Wuarin Jérôme, Buck Vicky, Nurse Paul, Millar Jonathan B A
Division of Yeast Genetics, National Institute for Medical Research, The Ridgeway, Mill Hill, London NW7 1AA, United Kingdom.
Cell. 2002 Nov 1;111(3):419-31. doi: 10.1016/s0092-8674(02)01042-5.
We show that in fission yeast the mitotic B type cyclin Cdc13/Cdc2 kinase associates with replication origins in vivo. This association is dependent on the origin recognition complex (ORC), is established as chromosomes are replicated, and is maintained during G2 and early mitosis. Cells expressing an orp2 (ORC2) allele that reduces binding of Cdc13 to replication origins are acutely prone to chromosomal reduplication. In synchronized endoreduplicating cells, following Cdc13 ablation, replication origins are coordinately licensed prior to each successive round of S phase with the same periodicity as in a normal cell cycle. Thus, ORC bound mitotic Cyclin B/Cdc2 kinase imposes the dependency of S phase on an intervening mitosis but not the temporal licensing of replication origins between each S phase.

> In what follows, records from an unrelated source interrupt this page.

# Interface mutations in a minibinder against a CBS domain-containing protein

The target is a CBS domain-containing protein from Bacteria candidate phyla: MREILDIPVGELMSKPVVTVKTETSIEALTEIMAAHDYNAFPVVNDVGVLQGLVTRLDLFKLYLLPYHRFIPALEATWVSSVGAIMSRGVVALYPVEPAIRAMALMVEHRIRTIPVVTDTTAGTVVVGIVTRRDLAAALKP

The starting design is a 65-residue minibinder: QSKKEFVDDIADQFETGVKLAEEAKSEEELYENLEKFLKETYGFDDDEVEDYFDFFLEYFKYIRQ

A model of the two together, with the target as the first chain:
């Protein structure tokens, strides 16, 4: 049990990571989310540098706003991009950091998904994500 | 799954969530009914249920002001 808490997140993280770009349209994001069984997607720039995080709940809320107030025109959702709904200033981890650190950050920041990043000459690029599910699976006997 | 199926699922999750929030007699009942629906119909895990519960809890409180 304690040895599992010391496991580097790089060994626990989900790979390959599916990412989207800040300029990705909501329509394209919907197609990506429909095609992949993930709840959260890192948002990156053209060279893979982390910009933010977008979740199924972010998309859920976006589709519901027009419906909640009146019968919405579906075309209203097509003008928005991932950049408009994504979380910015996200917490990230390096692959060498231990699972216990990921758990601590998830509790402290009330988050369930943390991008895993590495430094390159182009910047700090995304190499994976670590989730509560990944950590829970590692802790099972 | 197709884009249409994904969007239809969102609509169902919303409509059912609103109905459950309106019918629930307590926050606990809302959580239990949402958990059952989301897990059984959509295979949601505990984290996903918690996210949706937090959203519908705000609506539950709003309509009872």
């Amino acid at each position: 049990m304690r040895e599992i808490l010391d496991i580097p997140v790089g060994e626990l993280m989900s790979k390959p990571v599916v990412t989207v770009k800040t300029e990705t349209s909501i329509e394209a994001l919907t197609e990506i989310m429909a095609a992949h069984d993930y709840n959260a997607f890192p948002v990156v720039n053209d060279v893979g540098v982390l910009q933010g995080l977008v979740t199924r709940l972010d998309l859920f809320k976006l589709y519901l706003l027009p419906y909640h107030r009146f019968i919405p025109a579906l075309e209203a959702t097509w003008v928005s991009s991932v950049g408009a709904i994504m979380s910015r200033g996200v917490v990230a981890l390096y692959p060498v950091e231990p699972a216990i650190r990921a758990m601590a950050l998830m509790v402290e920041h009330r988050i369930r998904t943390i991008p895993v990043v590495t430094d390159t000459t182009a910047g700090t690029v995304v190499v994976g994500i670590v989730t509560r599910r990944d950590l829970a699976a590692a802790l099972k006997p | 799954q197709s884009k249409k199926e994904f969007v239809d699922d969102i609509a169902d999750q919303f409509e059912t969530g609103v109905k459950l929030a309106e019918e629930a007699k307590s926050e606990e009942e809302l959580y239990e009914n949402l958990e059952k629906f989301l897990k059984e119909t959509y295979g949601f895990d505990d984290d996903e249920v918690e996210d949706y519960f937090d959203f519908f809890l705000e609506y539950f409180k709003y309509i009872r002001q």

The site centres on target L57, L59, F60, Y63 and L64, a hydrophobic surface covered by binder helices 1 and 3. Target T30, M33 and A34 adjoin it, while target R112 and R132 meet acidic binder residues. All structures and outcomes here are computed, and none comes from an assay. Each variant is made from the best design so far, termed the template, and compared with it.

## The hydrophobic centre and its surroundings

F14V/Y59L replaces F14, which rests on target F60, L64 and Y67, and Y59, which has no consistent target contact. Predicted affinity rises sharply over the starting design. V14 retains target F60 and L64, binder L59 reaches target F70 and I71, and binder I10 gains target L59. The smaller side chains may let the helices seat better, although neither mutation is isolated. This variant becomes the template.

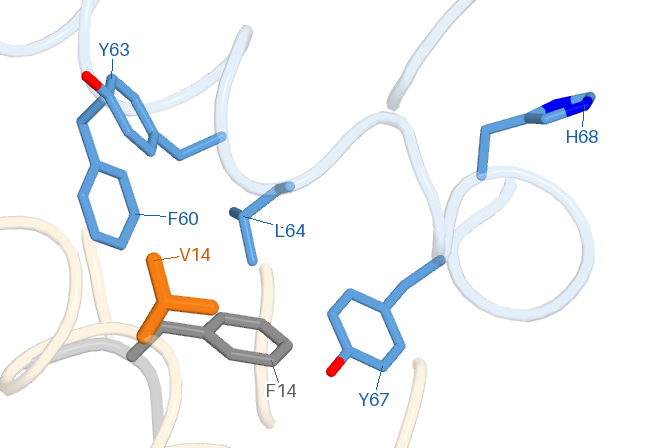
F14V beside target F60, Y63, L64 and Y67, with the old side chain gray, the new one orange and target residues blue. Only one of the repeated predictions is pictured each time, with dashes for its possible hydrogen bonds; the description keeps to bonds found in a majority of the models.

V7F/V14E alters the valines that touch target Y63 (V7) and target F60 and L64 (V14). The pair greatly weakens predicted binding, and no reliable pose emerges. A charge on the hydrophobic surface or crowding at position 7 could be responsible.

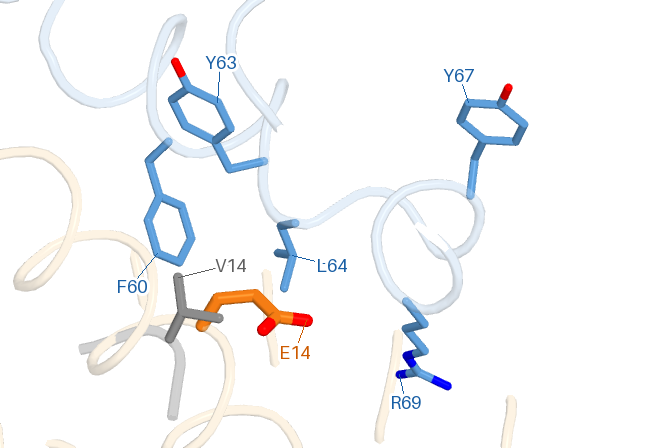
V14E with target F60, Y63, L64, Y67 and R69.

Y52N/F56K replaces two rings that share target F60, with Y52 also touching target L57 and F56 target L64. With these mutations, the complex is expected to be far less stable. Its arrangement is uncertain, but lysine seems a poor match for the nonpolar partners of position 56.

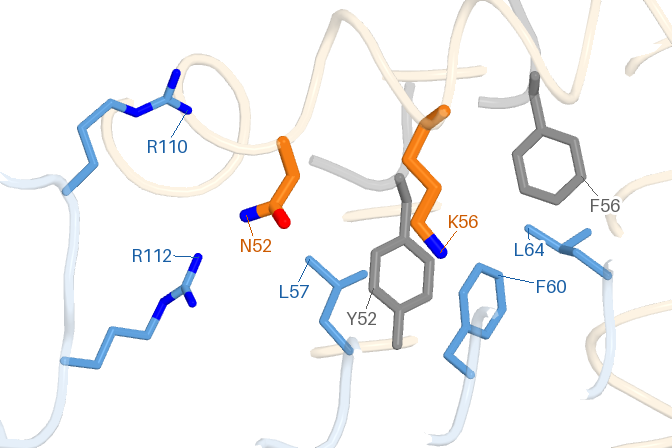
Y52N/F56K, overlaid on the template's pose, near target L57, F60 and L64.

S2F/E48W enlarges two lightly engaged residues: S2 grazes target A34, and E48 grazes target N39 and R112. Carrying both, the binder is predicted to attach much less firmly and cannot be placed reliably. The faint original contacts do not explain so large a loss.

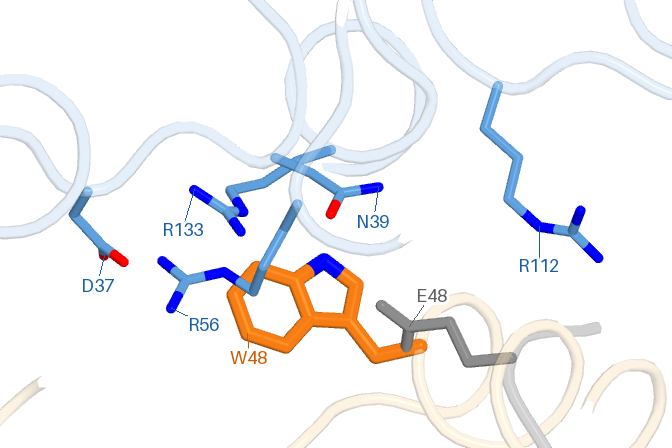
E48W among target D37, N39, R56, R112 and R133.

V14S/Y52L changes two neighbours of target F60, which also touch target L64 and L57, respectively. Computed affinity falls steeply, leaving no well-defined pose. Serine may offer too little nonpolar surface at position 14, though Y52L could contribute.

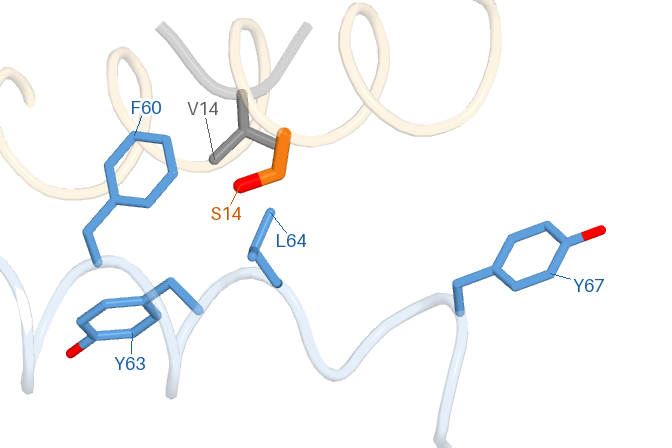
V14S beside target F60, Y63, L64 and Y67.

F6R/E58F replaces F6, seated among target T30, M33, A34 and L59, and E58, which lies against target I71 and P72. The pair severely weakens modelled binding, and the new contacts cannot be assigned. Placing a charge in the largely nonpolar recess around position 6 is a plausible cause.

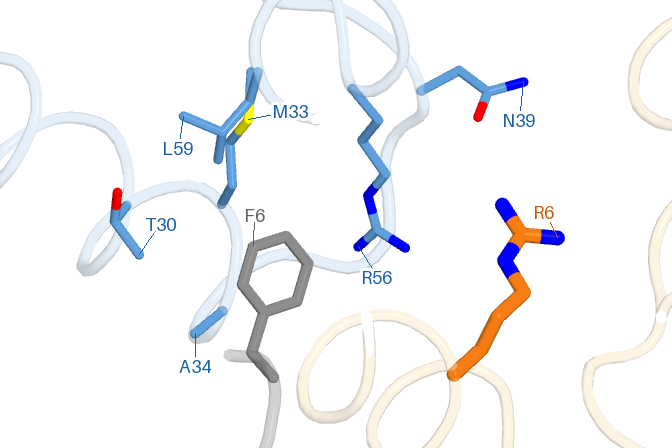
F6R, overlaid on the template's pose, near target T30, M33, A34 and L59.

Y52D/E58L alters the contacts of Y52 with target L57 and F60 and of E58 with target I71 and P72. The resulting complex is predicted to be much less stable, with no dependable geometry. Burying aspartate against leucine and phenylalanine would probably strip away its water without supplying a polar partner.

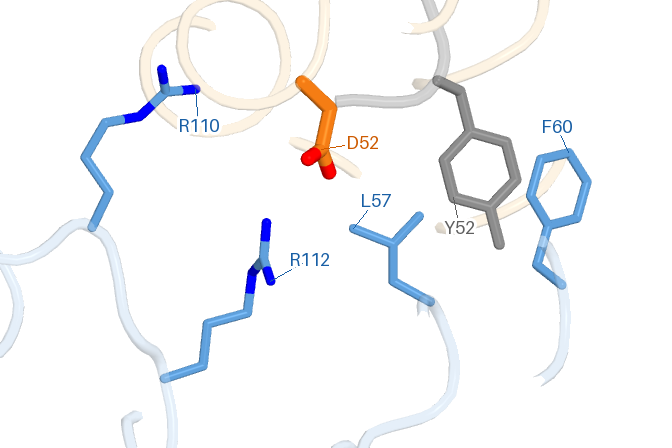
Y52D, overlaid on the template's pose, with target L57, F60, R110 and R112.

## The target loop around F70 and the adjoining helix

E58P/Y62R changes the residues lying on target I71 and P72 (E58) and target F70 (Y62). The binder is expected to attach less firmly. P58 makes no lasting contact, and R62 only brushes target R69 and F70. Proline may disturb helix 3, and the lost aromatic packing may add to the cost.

我们发现,在裂殖酵母中,有丝分裂B型细胞周期蛋白Cdc13/Cdc2激酶在体内与复制起点相关联。这种关联依赖于起点识别复合物(ORC),随着染色体的复制而建立,并在G2期和有丝分裂早期维持。表达降低Cdc13与复制起点结合能力的orp2(ORC2)等位基因的细胞极易发生染色体再复制。在同步化的核内再复制细胞中,Cdc13缺失后,复制起点在每一轮连续的S期之前以与正常细胞周期相同的周期被协调许可。因此,与ORC结合的有丝分裂细胞周期蛋白B/Cdc2激酶使S期依赖于中间的有丝分裂,但不影响每个S期之间复制起点的时间许可。